Scientists from Panasonic and Schrödinger performed a thorough benchmark study of three de novo methods and identified molecular structures in the heteroacene family, which may show improved carrier transport properties. 1 Schrödinger demonstrated strong large-scale computing capabilities and in-house expertise in machine learning to develop de novo methods based on knowledge and literature reports, building bayesian optimizers and reward engineering.

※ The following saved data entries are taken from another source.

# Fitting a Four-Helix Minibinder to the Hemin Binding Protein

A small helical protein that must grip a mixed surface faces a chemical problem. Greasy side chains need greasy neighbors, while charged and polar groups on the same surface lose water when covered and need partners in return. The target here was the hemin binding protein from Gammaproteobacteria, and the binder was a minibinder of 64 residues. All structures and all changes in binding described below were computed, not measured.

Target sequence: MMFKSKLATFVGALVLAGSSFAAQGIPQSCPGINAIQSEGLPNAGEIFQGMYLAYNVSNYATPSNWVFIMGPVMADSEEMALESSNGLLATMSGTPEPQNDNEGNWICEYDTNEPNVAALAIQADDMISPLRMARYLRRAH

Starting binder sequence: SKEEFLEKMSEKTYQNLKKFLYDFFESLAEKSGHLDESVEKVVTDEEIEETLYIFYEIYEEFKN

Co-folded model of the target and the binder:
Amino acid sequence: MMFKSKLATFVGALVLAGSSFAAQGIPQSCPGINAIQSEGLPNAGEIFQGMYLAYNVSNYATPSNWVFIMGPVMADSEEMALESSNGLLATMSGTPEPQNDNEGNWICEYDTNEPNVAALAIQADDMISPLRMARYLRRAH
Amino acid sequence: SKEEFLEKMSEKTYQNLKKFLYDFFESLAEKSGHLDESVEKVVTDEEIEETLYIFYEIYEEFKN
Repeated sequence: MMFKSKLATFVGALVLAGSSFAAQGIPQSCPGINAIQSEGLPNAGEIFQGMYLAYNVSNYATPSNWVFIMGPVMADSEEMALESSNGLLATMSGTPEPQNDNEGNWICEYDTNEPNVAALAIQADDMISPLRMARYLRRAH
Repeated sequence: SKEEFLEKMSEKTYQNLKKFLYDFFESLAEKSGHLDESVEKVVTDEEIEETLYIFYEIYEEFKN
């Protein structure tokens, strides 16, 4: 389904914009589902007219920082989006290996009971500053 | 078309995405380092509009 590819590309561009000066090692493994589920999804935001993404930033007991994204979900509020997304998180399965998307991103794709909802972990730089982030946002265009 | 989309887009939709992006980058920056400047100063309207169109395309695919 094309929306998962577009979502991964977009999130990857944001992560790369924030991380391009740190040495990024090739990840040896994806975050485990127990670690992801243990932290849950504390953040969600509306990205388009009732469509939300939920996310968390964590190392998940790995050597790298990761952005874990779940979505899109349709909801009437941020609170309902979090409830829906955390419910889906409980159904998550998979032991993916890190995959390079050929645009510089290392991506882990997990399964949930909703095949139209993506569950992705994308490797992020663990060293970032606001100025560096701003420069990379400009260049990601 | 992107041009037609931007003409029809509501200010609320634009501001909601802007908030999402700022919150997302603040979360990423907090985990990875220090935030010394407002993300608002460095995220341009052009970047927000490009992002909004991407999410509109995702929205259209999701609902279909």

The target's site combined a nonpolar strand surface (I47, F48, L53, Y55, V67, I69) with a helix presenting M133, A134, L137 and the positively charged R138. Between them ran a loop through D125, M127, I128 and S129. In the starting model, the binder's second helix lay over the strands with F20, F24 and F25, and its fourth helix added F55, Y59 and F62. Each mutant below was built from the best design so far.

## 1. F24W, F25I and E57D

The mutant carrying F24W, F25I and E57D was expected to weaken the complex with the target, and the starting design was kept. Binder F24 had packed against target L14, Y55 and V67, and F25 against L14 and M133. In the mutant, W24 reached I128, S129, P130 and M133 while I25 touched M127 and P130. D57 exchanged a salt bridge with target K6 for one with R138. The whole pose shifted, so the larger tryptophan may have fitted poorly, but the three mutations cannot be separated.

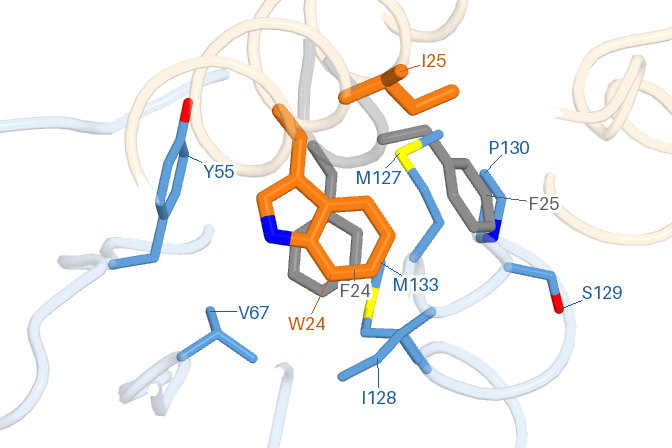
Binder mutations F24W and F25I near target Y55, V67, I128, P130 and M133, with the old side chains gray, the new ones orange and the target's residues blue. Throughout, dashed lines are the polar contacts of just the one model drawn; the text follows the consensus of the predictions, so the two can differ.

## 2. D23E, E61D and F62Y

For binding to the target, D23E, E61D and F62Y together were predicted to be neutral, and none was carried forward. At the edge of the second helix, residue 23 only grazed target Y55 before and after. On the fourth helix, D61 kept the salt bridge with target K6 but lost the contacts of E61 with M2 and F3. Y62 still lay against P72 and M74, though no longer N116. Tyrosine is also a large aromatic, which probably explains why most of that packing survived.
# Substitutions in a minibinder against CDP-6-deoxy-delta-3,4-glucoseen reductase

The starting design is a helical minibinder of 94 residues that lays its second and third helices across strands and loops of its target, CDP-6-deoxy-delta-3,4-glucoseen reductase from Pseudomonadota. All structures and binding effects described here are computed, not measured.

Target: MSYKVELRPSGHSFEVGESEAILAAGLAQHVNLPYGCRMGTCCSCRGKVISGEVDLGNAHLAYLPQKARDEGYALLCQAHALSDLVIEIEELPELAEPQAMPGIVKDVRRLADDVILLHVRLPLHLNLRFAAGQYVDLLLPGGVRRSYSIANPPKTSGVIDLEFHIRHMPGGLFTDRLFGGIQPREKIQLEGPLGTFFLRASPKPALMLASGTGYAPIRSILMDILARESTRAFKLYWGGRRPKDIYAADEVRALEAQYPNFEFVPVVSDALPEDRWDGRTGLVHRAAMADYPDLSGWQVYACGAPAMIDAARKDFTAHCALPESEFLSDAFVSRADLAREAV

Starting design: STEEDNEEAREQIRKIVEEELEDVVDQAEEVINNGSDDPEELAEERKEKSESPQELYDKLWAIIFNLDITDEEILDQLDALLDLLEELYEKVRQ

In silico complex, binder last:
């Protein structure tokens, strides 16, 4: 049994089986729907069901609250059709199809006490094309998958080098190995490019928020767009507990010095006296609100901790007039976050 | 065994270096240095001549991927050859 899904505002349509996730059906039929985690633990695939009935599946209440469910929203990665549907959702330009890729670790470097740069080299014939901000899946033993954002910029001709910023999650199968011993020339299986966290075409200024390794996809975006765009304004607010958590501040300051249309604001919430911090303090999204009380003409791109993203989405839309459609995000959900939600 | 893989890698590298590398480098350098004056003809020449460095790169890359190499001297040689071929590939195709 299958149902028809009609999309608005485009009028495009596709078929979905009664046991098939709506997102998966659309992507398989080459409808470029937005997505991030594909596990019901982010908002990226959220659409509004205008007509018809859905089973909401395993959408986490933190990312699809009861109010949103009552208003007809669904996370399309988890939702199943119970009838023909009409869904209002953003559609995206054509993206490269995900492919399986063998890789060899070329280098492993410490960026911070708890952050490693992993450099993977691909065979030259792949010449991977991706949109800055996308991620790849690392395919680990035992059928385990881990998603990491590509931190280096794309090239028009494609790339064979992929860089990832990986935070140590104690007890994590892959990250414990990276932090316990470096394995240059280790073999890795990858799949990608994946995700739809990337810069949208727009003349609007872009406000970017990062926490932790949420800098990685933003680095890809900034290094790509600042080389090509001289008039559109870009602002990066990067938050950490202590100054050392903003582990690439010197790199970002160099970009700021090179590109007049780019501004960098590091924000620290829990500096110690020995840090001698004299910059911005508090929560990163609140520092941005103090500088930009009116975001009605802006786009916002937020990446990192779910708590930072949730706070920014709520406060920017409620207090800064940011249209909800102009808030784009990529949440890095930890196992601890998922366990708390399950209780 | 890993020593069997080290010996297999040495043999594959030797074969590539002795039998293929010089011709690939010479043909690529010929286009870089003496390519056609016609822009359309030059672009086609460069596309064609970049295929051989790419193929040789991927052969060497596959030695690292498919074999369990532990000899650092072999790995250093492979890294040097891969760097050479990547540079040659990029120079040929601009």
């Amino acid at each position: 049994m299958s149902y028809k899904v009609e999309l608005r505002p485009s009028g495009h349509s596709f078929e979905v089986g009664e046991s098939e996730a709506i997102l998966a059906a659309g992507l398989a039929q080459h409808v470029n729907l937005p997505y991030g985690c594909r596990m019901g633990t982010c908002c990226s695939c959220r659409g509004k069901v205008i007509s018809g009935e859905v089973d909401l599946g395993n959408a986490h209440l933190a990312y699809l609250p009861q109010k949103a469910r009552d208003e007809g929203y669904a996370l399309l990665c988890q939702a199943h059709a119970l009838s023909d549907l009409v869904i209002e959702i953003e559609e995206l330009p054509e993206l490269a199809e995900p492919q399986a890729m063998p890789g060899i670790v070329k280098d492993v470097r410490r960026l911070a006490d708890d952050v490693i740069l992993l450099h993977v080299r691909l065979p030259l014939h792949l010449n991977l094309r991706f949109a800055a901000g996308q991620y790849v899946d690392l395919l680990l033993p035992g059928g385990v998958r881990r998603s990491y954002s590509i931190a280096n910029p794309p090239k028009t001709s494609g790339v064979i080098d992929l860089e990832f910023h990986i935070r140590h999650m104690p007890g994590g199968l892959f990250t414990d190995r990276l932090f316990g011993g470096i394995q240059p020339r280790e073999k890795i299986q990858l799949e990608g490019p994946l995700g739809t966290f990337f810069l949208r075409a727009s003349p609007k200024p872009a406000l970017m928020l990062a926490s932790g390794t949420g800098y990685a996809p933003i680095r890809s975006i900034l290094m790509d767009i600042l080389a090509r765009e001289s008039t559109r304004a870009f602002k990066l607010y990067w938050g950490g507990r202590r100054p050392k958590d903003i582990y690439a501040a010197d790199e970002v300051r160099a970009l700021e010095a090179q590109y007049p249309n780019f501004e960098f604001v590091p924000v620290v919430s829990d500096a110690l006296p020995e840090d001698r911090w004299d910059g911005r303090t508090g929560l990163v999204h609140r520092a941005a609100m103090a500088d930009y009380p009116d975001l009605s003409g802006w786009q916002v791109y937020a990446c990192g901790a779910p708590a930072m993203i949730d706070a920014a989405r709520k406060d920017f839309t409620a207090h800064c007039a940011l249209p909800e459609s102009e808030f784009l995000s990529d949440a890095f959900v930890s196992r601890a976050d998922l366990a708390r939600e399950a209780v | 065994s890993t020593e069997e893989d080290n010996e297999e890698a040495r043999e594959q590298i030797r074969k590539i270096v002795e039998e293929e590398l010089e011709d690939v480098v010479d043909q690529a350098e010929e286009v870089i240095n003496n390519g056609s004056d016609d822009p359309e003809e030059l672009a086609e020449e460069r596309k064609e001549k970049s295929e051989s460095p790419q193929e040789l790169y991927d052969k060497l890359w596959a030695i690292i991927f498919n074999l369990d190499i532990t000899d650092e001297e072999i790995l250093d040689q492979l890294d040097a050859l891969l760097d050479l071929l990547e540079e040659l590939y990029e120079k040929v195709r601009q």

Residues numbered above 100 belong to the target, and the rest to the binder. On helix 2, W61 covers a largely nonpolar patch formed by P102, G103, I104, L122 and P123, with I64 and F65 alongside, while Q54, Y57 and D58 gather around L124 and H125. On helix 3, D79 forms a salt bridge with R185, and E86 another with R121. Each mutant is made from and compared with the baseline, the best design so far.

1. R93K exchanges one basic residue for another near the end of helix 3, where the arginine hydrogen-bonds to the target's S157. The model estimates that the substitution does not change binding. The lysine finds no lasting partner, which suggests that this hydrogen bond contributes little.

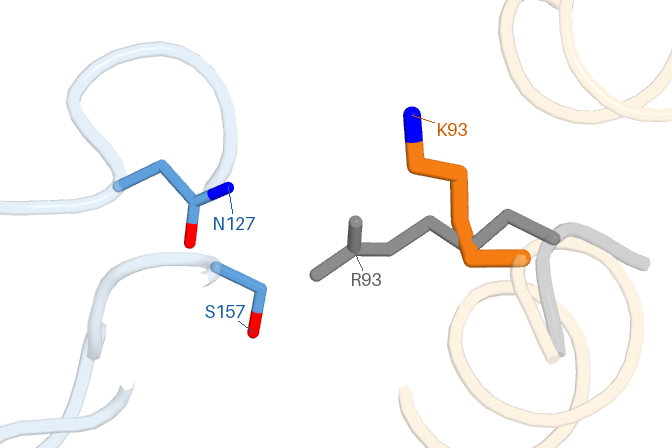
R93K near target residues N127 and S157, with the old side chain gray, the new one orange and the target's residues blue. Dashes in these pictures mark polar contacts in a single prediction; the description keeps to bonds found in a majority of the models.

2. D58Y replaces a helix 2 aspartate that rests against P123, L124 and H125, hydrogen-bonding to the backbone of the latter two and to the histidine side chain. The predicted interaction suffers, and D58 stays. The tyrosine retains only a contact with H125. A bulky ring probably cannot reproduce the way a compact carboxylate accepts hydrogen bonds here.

Scientists from Panasonic and Schrödinger have applied three major classes of de novo molecular design (inverse design) methods to the challenging problem of improving charge carrier mobility in materials science. They evaluated the performance of these methods via large-scale DFT calculation of hole reorganization energy. These methods present an attractive complement to molecular enumeration and virtual screening, and recent advances in deep learning for de novo design have yielded promising results for the design of novel materials.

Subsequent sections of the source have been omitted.